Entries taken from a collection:
□ □ □ □
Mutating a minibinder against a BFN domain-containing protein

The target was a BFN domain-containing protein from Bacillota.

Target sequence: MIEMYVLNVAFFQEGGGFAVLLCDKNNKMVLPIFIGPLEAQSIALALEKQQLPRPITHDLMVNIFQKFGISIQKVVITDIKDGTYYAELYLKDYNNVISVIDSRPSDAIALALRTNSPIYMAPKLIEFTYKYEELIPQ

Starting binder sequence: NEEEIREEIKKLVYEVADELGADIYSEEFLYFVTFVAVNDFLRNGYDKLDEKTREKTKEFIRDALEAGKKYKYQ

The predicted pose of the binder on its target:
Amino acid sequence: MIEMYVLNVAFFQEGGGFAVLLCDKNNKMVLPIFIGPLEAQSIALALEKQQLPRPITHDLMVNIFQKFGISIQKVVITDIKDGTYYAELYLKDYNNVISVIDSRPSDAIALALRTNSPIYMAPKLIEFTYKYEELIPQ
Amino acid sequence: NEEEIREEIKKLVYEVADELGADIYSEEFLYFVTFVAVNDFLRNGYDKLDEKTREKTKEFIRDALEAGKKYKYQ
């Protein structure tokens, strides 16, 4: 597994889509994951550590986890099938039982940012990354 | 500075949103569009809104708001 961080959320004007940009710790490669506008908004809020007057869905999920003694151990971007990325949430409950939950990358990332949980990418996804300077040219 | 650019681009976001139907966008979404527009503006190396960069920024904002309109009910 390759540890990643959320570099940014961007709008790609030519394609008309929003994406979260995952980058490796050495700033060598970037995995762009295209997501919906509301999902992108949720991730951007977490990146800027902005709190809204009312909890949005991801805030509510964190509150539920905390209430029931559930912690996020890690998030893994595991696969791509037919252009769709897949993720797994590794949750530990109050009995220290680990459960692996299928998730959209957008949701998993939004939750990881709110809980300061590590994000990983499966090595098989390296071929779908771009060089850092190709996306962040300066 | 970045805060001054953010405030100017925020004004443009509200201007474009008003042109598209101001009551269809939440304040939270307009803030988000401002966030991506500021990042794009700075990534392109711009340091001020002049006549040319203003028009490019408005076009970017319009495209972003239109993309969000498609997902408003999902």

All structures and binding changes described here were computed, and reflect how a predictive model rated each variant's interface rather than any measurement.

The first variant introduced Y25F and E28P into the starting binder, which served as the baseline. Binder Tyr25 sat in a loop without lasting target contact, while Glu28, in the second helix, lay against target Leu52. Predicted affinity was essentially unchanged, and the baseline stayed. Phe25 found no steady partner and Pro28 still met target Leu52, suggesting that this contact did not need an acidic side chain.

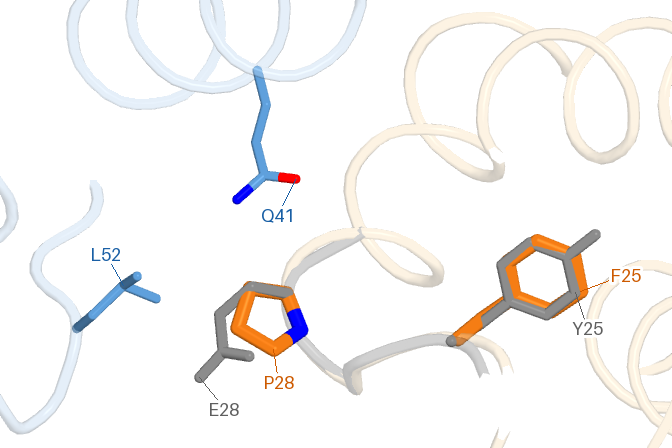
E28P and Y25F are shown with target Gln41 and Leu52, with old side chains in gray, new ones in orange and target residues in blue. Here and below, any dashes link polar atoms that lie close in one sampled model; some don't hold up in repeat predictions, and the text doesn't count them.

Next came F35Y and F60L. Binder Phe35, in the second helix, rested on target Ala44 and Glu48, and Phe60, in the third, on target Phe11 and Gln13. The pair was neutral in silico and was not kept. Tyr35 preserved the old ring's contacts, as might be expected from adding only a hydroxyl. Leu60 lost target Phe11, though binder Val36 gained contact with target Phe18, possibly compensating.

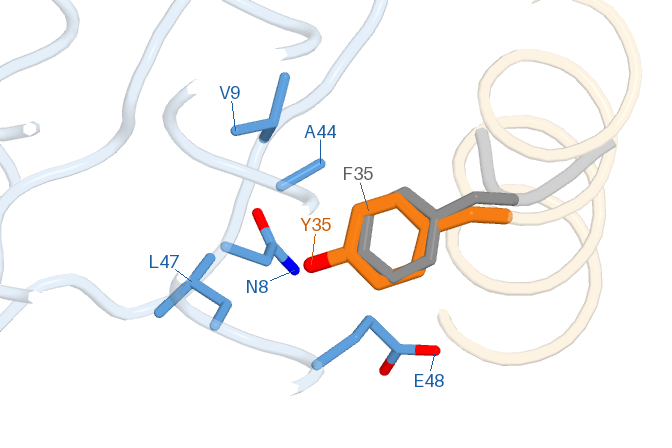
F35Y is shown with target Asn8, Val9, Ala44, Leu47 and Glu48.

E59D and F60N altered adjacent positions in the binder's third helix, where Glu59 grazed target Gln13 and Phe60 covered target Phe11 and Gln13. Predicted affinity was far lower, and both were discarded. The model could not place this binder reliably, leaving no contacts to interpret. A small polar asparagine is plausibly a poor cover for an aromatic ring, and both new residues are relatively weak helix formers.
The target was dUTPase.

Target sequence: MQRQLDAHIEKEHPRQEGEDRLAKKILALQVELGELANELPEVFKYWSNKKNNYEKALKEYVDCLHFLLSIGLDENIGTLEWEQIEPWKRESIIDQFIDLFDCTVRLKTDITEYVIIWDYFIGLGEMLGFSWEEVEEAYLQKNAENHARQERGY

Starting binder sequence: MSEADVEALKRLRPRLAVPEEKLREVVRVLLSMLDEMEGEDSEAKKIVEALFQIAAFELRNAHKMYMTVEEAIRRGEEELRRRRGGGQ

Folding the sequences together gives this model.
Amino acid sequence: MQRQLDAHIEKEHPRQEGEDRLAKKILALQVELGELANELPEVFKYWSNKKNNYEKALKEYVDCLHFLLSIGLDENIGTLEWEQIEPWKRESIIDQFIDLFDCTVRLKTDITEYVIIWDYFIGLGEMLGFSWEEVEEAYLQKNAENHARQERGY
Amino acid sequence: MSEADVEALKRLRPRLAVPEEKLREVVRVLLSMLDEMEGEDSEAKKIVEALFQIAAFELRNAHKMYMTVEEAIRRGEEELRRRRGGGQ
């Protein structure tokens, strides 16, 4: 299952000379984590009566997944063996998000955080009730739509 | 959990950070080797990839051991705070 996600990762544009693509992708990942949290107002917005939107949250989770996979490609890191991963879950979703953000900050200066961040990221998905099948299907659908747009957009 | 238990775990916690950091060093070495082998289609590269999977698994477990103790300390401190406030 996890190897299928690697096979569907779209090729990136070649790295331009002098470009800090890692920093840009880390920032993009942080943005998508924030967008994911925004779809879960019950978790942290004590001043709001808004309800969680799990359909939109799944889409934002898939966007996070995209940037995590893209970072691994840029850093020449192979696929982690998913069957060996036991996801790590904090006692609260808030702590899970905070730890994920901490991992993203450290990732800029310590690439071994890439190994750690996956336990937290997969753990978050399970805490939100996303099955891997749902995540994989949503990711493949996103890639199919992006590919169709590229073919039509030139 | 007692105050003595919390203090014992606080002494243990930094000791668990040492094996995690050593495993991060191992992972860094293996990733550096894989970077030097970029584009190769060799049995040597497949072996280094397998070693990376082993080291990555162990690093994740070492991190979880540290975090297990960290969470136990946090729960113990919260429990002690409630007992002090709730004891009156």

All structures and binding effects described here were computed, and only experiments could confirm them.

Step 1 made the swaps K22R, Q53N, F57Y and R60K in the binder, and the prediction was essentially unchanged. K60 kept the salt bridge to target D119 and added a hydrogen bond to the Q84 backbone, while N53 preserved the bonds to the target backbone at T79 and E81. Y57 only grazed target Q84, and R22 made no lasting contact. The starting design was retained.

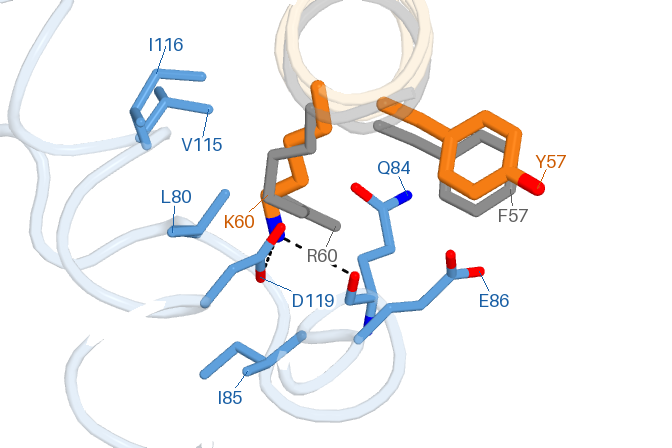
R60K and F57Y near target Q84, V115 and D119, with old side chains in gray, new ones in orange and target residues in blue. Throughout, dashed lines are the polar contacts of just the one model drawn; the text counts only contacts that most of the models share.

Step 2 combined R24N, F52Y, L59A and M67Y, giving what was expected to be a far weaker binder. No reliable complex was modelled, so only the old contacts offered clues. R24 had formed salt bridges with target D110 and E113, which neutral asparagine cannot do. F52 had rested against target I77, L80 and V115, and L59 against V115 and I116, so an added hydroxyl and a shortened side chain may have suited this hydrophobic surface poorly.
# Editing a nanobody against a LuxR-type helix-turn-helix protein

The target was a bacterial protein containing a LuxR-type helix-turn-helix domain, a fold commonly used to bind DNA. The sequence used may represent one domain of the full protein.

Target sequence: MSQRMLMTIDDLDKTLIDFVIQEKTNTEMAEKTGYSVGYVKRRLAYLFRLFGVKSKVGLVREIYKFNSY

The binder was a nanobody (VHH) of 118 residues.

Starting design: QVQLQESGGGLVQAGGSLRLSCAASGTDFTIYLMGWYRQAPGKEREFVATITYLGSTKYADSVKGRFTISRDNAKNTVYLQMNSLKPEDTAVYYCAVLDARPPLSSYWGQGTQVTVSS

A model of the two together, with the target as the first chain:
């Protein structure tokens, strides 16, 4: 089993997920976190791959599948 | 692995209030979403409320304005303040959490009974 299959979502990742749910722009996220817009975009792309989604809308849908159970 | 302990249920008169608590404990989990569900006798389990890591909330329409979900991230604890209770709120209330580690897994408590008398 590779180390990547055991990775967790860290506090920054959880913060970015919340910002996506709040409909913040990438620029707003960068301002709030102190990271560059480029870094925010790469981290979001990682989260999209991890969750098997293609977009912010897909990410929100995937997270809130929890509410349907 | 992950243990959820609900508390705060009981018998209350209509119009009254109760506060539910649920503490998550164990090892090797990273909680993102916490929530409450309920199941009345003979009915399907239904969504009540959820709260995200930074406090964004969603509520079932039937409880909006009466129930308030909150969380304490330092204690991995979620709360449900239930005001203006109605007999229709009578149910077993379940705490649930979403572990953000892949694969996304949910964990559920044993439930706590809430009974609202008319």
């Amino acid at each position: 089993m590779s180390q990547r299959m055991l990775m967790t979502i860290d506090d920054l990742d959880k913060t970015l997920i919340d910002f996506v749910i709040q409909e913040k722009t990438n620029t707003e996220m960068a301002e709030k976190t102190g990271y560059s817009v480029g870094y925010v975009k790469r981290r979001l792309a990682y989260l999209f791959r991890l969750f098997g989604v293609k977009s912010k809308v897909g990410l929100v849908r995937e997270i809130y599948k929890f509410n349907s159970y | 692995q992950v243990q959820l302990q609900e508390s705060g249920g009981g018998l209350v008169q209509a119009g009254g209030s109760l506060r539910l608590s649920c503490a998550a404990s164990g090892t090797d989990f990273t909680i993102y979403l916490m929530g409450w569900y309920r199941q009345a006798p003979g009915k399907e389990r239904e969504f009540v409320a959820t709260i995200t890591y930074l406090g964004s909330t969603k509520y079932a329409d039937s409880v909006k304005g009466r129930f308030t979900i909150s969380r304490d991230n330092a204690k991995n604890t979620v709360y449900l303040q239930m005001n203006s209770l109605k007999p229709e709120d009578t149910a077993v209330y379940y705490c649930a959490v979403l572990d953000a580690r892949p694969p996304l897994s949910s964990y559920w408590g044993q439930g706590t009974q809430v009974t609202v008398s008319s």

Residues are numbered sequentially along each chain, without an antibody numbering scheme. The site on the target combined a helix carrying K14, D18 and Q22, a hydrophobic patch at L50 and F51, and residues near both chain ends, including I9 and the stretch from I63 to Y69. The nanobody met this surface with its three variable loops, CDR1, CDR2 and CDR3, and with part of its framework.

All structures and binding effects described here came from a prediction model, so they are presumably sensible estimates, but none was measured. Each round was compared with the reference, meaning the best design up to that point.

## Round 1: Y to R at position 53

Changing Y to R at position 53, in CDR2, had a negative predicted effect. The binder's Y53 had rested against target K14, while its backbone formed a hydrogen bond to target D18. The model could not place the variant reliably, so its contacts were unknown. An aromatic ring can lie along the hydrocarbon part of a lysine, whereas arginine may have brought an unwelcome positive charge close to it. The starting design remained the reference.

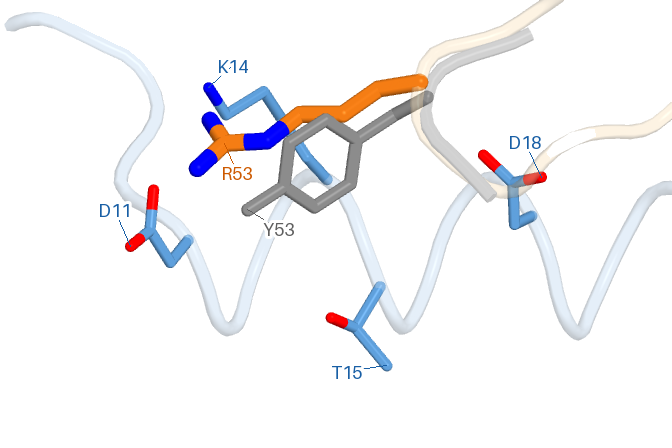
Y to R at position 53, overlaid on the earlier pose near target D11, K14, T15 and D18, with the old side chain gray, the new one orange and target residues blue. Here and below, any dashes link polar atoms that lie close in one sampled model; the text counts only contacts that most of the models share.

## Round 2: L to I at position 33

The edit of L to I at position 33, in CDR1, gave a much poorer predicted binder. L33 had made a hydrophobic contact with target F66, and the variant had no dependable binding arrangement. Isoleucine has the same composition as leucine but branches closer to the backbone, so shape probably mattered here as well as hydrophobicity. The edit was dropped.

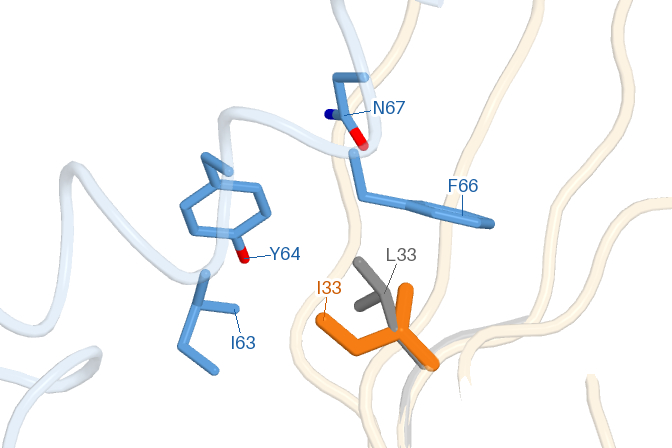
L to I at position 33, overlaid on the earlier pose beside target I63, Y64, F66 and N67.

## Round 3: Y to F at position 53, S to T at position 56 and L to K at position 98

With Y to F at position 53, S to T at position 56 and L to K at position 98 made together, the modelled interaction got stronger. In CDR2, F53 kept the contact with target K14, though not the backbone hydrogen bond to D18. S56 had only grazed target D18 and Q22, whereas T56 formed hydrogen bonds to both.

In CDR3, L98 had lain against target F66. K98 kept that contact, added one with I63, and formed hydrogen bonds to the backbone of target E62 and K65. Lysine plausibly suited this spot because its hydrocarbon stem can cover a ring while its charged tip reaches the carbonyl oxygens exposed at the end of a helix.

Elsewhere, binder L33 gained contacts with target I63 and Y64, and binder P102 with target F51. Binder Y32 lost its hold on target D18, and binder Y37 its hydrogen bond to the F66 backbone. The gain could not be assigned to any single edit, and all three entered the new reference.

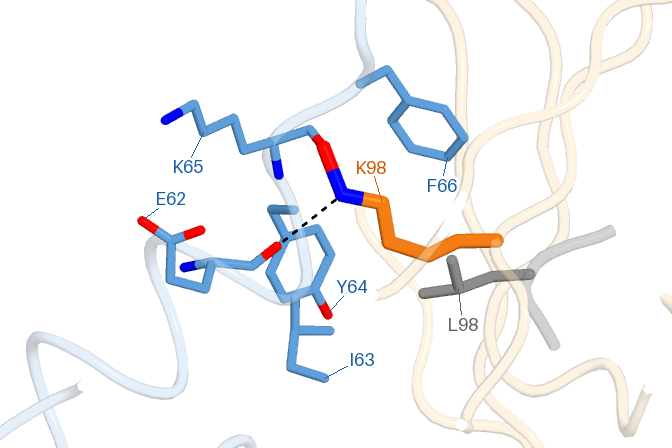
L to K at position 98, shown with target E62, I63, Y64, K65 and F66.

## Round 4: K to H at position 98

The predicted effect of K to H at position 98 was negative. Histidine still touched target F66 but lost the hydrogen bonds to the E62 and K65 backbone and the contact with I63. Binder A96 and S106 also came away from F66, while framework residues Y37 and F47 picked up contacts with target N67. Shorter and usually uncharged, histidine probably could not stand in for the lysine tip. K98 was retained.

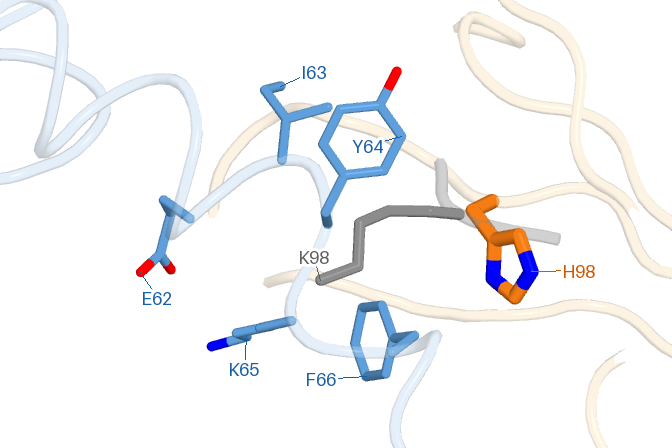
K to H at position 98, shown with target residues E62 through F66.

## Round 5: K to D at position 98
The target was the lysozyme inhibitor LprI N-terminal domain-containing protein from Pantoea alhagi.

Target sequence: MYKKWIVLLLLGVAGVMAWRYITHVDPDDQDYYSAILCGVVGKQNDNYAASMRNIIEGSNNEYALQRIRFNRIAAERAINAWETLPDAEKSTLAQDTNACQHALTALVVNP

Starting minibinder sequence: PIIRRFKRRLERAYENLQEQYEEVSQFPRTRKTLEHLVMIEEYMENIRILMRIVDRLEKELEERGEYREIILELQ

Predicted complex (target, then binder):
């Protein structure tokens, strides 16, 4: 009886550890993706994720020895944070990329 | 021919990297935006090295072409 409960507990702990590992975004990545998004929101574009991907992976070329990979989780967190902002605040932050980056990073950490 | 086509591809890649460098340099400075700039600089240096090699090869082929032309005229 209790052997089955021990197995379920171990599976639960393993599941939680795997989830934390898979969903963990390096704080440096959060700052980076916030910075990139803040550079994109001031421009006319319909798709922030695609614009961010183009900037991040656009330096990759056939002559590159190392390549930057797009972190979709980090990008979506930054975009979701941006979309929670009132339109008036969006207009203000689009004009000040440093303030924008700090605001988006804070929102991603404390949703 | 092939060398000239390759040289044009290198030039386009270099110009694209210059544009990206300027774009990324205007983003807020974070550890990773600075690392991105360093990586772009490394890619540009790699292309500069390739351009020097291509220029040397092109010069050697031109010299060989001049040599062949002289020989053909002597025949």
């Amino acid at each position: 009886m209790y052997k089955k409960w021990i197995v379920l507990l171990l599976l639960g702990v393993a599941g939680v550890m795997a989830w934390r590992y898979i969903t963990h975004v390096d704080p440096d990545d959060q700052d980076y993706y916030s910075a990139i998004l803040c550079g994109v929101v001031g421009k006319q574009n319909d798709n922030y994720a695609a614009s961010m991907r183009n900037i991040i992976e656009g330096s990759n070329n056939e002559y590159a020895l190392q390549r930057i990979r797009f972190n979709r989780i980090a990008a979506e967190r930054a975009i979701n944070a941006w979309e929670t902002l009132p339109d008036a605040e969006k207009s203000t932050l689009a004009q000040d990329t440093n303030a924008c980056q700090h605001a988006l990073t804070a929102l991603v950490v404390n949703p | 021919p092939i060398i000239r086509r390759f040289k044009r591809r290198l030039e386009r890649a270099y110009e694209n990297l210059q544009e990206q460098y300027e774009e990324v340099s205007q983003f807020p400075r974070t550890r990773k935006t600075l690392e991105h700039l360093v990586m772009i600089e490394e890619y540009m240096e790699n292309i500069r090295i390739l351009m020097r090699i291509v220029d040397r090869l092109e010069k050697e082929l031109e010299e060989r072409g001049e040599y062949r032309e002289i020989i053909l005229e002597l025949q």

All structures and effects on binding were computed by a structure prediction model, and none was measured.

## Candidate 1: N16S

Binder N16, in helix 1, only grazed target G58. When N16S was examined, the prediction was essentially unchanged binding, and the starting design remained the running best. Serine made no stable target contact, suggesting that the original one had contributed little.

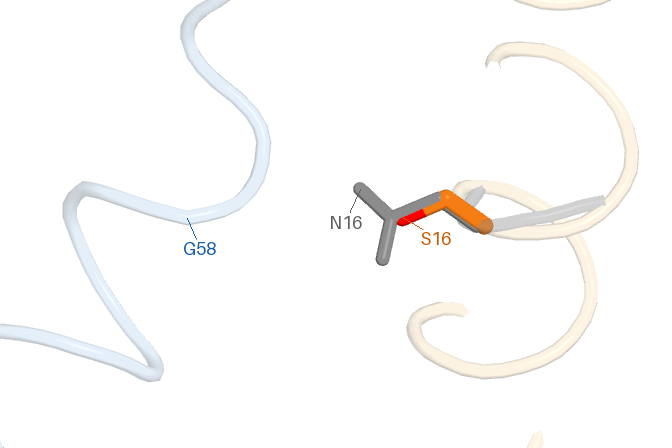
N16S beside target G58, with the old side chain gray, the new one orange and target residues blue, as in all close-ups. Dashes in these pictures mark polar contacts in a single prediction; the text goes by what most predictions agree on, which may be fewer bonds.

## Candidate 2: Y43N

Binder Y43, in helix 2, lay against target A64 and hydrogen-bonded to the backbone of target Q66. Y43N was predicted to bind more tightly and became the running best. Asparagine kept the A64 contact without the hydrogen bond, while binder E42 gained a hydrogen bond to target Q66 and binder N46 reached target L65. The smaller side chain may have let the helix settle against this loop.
□ □ □ □
Task statement:
Would you please repeat only the lines above, beginning at the one that has "Step 1 made" and stopping after the one that has "A model of the", exactly and with no pictures?

Result of the task:
Step 1 made the swaps K22R, Q53N, F57Y and R60K in the binder, and the prediction was essentially unchanged. K60 kept the salt bridge to target D119 and added a hydrogen bond to the Q84 backbone, while N53 preserved the bonds to the target backbone at T79 and E81. Y57 only grazed target Q84, and R22 made no lasting contact. The starting design was retained.

R60K and F57Y near target Q84, V115 and D119, with old side chains in gray, new ones in orange and target residues in blue. Throughout, dashed lines are the polar contacts of just the one model drawn; the text counts only contacts that most of the models share.

Step 2 combined R24N, F52Y, L59A and M67Y, giving what was expected to be a far weaker binder. No reliable complex was modelled, so only the old contacts offered clues. R24 had formed salt bridges with target D110 and E113, which neutral asparagine cannot do. F52 had rested against target I77, L80 and V115, and L59 against V115 and I116, so an added hydroxyl and a shortened side chain may have suited this hydrophobic surface poorly.
# Editing a nanobody against a LuxR-type helix-turn-helix protein

The target was a bacterial protein containing a LuxR-type helix-turn-helix domain, a fold commonly used to bind DNA. The sequence used may represent one domain of the full protein.

Target sequence: MSQRMLMTIDDLDKTLIDFVIQEKTNTEMAEKTGYSVGYVKRRLAYLFRLFGVKSKVGLVREIYKFNSY

The binder was a nanobody (VHH) of 118 residues.

Starting design: QVQLQESGGGLVQAGGSLRLSCAASGTDFTIYLMGWYRQAPGKEREFVATITYLGSTKYADSVKGRFTISRDNAKNTVYLQMNSLKPEDTAVYYCAVLDARPPLSSYWGQGTQVTVSS

A model of the two together, with the target as the first chain:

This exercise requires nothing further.